### Required action
Go through the records and report each line holding the string "outcomes".

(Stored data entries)
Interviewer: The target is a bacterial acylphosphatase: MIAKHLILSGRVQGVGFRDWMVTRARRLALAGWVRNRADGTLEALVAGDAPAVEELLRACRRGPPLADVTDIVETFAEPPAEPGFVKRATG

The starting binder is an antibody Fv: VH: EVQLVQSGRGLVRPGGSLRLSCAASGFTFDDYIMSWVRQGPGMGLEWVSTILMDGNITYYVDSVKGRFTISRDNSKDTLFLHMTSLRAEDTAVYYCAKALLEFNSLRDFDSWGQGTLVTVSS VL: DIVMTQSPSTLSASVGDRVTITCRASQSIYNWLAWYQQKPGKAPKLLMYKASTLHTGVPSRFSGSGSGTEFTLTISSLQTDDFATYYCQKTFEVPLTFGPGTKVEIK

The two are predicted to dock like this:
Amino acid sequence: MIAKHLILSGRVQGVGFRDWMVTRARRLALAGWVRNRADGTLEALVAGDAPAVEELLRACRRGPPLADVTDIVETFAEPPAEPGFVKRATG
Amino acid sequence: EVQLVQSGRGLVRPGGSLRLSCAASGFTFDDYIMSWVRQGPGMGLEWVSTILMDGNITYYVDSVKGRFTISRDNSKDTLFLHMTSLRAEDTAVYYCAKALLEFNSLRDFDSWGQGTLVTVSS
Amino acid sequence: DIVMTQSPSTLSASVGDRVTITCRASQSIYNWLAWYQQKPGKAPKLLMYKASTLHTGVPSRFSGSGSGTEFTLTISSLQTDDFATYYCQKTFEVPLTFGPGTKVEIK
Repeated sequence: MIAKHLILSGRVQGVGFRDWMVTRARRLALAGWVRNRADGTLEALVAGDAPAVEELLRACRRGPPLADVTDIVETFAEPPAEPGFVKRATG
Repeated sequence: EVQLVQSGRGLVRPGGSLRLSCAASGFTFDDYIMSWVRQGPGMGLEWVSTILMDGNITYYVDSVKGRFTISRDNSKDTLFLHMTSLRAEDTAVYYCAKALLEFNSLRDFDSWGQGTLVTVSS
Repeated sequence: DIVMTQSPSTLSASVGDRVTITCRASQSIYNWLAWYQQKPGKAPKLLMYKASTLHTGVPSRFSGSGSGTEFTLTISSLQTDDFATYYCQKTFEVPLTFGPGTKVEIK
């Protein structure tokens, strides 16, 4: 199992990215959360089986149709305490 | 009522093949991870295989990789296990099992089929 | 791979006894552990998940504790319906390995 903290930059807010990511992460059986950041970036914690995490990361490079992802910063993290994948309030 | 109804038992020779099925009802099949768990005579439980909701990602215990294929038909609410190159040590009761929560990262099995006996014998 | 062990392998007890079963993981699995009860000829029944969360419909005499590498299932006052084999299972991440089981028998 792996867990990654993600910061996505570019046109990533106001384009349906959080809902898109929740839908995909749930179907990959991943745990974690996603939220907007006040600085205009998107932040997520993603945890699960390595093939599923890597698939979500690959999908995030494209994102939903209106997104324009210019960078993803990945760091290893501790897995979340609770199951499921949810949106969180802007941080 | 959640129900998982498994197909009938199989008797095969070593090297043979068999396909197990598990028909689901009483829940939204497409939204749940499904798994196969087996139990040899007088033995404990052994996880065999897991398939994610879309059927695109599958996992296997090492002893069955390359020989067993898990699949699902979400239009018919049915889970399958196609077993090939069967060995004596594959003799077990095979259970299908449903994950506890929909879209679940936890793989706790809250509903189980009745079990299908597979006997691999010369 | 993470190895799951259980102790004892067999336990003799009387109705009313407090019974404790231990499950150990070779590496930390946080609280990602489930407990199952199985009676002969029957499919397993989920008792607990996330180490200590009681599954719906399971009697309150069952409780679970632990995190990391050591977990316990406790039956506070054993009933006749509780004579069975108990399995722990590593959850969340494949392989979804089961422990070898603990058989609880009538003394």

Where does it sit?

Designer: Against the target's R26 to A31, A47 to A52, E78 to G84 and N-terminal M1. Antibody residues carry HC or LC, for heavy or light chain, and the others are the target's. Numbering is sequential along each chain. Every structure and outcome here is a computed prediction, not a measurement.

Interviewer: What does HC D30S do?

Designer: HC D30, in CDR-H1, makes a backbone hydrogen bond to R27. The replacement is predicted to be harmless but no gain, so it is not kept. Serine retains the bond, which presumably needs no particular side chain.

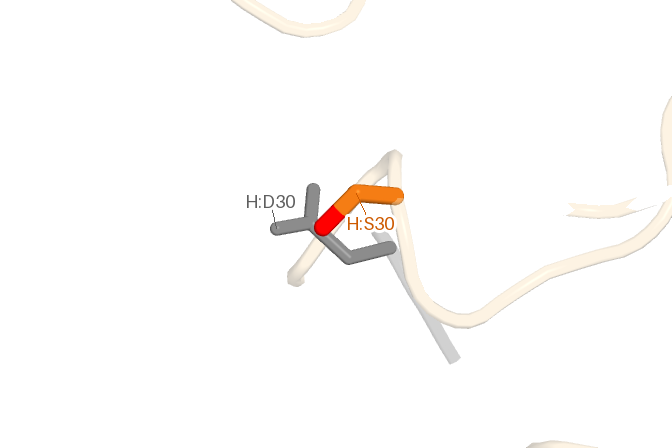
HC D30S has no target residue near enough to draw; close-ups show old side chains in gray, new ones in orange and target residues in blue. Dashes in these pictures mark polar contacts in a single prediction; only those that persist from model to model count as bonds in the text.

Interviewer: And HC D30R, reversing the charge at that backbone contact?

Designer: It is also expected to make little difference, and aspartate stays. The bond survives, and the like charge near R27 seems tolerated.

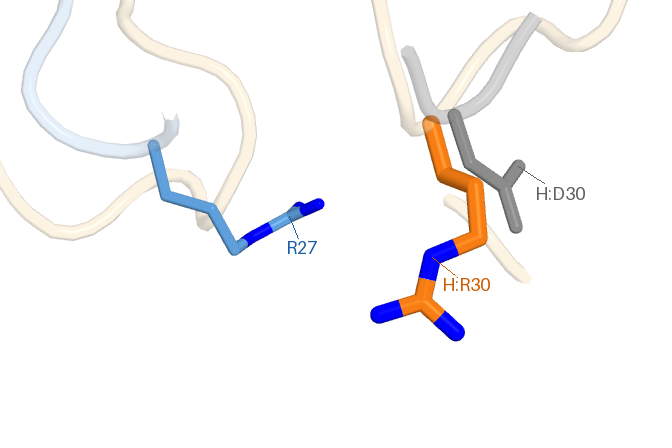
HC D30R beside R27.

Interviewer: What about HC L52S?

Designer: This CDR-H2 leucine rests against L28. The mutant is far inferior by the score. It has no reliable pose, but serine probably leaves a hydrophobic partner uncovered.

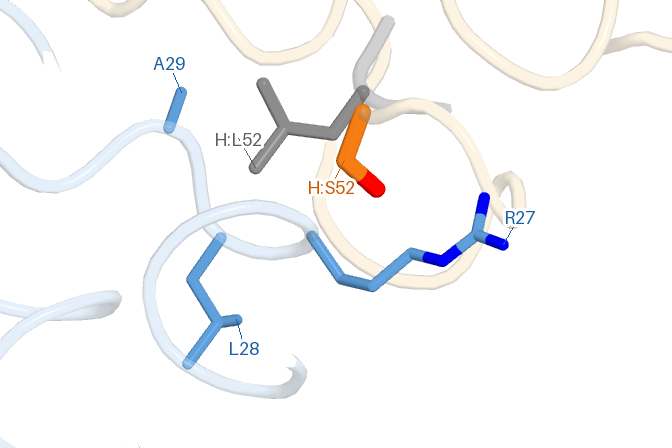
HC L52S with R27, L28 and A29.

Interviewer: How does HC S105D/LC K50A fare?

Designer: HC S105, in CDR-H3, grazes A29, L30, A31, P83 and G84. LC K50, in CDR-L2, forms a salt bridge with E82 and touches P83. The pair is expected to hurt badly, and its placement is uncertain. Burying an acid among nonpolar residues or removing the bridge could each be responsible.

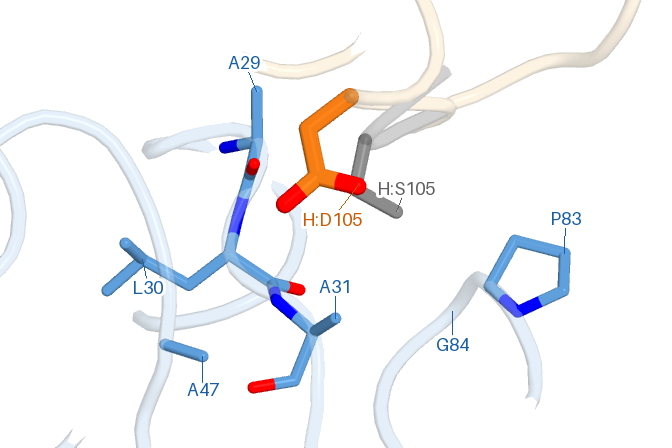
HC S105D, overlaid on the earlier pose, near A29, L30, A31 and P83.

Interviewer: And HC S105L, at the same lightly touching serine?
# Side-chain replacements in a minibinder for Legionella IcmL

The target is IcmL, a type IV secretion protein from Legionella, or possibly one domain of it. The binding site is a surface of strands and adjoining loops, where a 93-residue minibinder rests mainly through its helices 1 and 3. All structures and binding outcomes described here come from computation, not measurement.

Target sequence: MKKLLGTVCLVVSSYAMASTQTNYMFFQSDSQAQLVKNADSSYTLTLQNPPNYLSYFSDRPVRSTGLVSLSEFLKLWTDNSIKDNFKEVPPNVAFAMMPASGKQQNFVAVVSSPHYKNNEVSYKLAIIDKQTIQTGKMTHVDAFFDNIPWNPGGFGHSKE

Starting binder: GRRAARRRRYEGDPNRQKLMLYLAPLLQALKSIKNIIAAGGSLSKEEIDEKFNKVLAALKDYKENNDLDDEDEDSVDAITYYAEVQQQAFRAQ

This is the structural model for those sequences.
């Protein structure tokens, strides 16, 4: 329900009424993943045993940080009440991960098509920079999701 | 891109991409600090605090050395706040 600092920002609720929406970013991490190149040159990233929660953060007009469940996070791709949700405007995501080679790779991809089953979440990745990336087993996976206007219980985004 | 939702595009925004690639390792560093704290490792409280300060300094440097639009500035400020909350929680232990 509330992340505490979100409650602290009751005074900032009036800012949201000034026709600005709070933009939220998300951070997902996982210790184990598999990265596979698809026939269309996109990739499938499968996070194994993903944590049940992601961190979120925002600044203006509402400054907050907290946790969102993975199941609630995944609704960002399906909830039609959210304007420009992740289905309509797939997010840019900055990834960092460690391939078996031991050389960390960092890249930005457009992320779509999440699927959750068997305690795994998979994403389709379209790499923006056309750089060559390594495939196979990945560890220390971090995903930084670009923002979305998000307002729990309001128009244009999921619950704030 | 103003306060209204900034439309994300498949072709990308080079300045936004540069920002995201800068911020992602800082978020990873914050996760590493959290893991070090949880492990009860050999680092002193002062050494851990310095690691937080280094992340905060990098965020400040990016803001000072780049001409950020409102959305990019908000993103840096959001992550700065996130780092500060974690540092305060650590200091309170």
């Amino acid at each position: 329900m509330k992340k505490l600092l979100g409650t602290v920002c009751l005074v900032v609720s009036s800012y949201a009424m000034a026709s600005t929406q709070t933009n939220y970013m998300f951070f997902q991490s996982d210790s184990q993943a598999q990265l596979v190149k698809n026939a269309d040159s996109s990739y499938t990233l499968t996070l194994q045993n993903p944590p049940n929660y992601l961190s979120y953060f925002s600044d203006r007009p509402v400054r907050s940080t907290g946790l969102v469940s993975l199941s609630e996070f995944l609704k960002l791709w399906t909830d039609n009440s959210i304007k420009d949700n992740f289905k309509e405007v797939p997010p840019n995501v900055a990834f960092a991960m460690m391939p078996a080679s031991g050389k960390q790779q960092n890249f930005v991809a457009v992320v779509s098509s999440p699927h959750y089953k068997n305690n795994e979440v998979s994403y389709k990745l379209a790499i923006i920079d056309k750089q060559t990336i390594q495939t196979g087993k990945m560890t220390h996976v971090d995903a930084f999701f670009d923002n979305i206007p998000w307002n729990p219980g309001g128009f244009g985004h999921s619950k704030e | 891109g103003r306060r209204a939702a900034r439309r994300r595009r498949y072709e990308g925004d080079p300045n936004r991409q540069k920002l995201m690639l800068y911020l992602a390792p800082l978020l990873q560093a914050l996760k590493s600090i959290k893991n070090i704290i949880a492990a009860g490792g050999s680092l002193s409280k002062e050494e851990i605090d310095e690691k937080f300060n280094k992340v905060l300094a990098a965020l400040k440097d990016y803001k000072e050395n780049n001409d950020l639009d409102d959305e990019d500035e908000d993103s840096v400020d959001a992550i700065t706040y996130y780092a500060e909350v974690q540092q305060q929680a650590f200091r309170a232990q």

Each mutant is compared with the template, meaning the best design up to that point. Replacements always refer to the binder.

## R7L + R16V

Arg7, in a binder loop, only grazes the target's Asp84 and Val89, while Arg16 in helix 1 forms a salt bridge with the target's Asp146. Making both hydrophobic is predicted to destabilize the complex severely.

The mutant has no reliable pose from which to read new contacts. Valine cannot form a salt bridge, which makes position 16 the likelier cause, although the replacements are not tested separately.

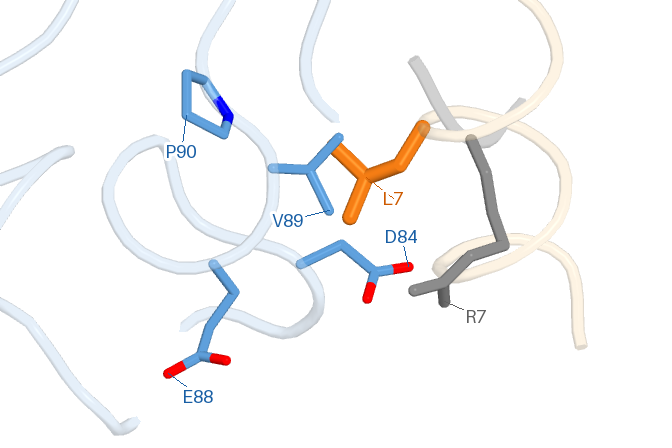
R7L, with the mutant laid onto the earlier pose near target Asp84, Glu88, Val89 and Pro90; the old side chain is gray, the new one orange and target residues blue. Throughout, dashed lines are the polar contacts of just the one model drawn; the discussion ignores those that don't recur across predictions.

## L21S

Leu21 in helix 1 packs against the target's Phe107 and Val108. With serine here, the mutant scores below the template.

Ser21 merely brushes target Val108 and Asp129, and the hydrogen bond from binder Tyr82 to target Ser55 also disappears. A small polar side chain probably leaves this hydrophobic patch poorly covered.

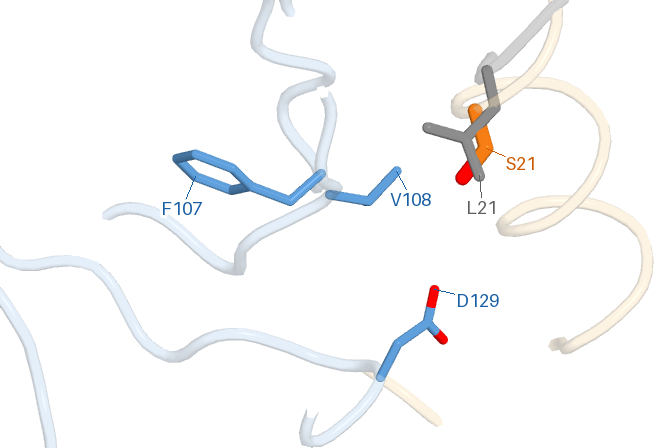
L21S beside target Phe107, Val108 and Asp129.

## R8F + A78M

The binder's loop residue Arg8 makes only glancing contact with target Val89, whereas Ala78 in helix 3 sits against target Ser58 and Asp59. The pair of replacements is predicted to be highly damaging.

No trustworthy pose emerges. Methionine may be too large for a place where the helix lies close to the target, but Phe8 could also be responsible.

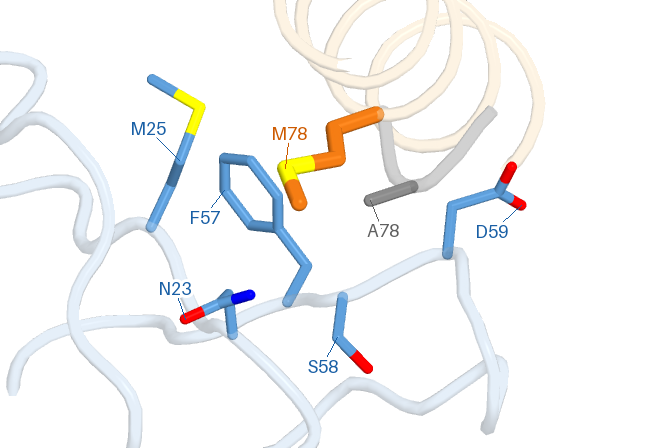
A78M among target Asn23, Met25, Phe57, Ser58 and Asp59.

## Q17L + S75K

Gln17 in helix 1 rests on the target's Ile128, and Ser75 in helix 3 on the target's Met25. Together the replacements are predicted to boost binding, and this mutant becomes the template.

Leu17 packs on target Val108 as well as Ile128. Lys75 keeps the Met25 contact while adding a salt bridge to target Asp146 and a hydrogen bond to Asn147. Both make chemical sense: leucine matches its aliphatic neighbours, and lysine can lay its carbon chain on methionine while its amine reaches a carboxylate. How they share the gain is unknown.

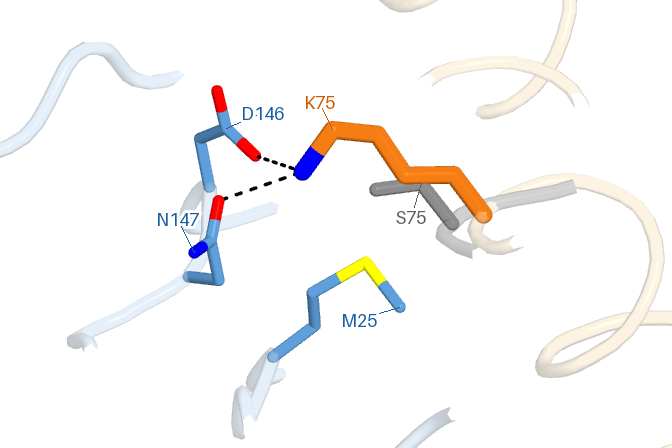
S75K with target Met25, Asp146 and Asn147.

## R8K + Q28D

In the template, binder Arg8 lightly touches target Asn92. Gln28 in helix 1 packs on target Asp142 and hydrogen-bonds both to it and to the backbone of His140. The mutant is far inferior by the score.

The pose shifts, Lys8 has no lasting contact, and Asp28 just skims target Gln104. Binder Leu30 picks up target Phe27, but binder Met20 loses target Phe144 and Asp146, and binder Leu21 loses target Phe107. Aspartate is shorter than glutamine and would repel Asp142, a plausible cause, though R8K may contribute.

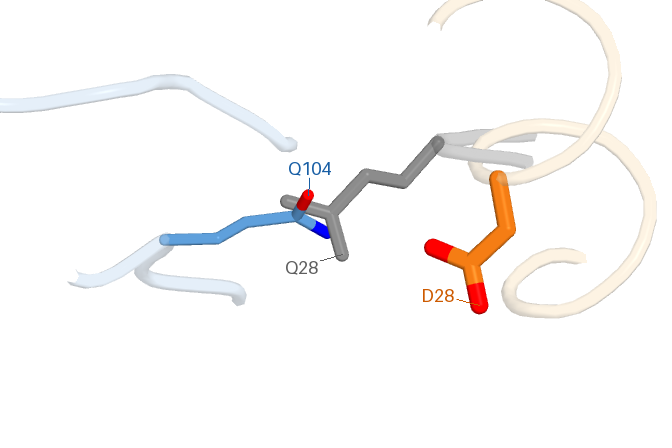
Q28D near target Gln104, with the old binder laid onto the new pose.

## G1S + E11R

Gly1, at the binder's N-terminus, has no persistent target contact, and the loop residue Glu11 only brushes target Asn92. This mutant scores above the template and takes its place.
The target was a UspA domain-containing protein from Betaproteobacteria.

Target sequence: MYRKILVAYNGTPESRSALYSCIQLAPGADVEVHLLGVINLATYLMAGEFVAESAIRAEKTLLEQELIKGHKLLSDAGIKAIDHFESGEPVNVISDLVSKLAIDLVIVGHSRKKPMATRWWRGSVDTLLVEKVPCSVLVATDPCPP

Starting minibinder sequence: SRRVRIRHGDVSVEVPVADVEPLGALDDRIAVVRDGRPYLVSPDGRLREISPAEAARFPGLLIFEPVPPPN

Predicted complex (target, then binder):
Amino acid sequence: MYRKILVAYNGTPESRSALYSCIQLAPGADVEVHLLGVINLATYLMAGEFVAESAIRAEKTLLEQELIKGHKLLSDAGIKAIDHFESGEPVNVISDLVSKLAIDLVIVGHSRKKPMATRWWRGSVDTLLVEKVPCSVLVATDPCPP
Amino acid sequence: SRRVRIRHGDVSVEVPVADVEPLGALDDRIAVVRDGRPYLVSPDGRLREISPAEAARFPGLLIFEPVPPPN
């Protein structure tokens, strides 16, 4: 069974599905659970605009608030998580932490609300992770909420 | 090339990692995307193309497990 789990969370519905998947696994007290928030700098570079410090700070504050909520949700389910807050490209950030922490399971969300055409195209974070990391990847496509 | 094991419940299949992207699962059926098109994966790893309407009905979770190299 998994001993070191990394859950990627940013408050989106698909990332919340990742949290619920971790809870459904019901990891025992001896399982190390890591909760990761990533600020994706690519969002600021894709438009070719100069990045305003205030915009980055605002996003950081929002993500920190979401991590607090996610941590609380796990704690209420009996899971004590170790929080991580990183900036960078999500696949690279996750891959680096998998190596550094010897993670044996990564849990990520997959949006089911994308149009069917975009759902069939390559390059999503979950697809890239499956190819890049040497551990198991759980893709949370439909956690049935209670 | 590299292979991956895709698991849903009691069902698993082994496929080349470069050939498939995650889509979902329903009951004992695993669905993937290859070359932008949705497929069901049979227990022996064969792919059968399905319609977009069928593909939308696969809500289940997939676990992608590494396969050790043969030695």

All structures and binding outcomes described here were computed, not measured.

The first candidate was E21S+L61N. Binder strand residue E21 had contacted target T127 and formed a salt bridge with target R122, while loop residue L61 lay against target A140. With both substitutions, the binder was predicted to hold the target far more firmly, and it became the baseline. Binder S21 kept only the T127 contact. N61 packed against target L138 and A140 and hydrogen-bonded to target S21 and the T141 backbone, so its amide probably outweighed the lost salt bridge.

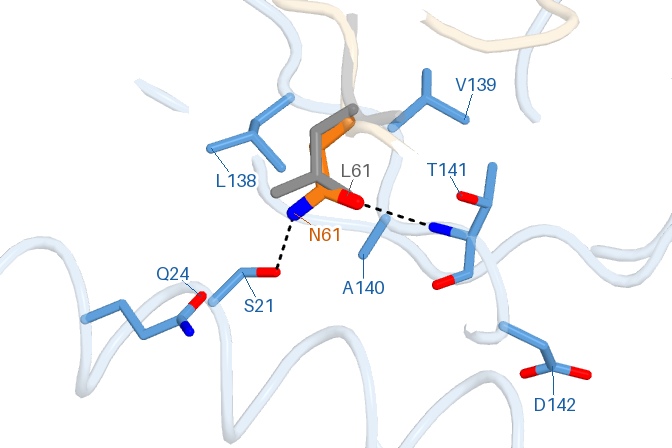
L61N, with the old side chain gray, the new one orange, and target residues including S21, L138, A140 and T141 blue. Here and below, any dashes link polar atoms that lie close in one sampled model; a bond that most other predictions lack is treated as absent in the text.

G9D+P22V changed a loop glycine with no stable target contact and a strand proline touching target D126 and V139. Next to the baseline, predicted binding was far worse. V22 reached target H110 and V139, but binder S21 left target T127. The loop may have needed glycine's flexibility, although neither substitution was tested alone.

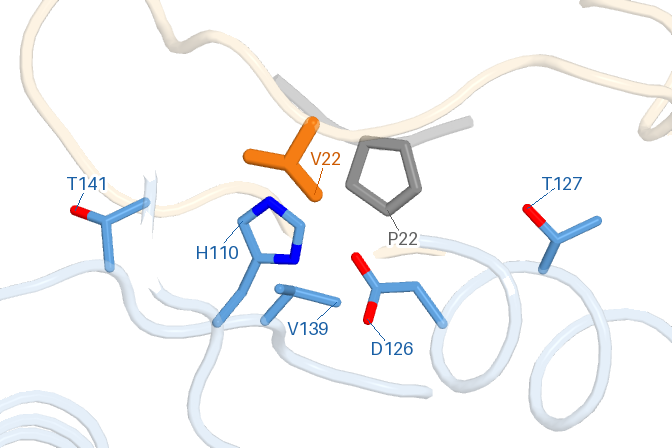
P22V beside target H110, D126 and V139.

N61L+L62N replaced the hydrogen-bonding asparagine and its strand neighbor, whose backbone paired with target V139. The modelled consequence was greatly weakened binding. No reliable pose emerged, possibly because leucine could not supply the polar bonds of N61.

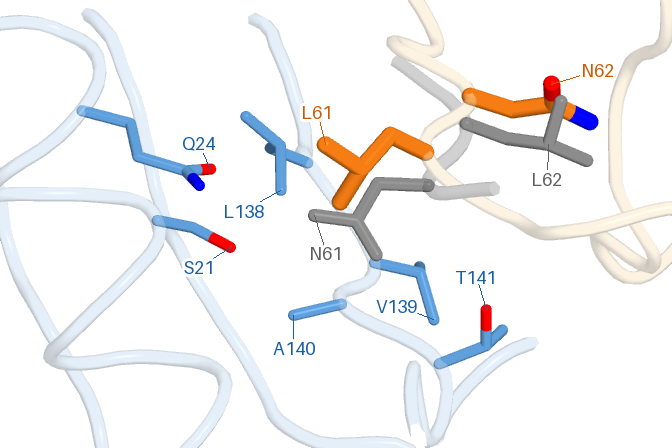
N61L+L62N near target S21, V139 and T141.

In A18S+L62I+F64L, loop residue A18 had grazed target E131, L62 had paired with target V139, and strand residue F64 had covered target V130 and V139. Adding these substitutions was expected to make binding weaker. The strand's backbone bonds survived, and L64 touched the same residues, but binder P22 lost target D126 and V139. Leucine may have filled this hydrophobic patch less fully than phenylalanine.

### Exercise answer
The target is IcmL, a type IV secretion protein from Legionella, or possibly one domain of it. The binding site is a surface of strands and adjoining loops, where a 93-residue minibinder rests mainly through its helices 1 and 3. All structures and binding outcomes described here come from computation, not measurement.
All structures and binding outcomes described here were computed, not measured.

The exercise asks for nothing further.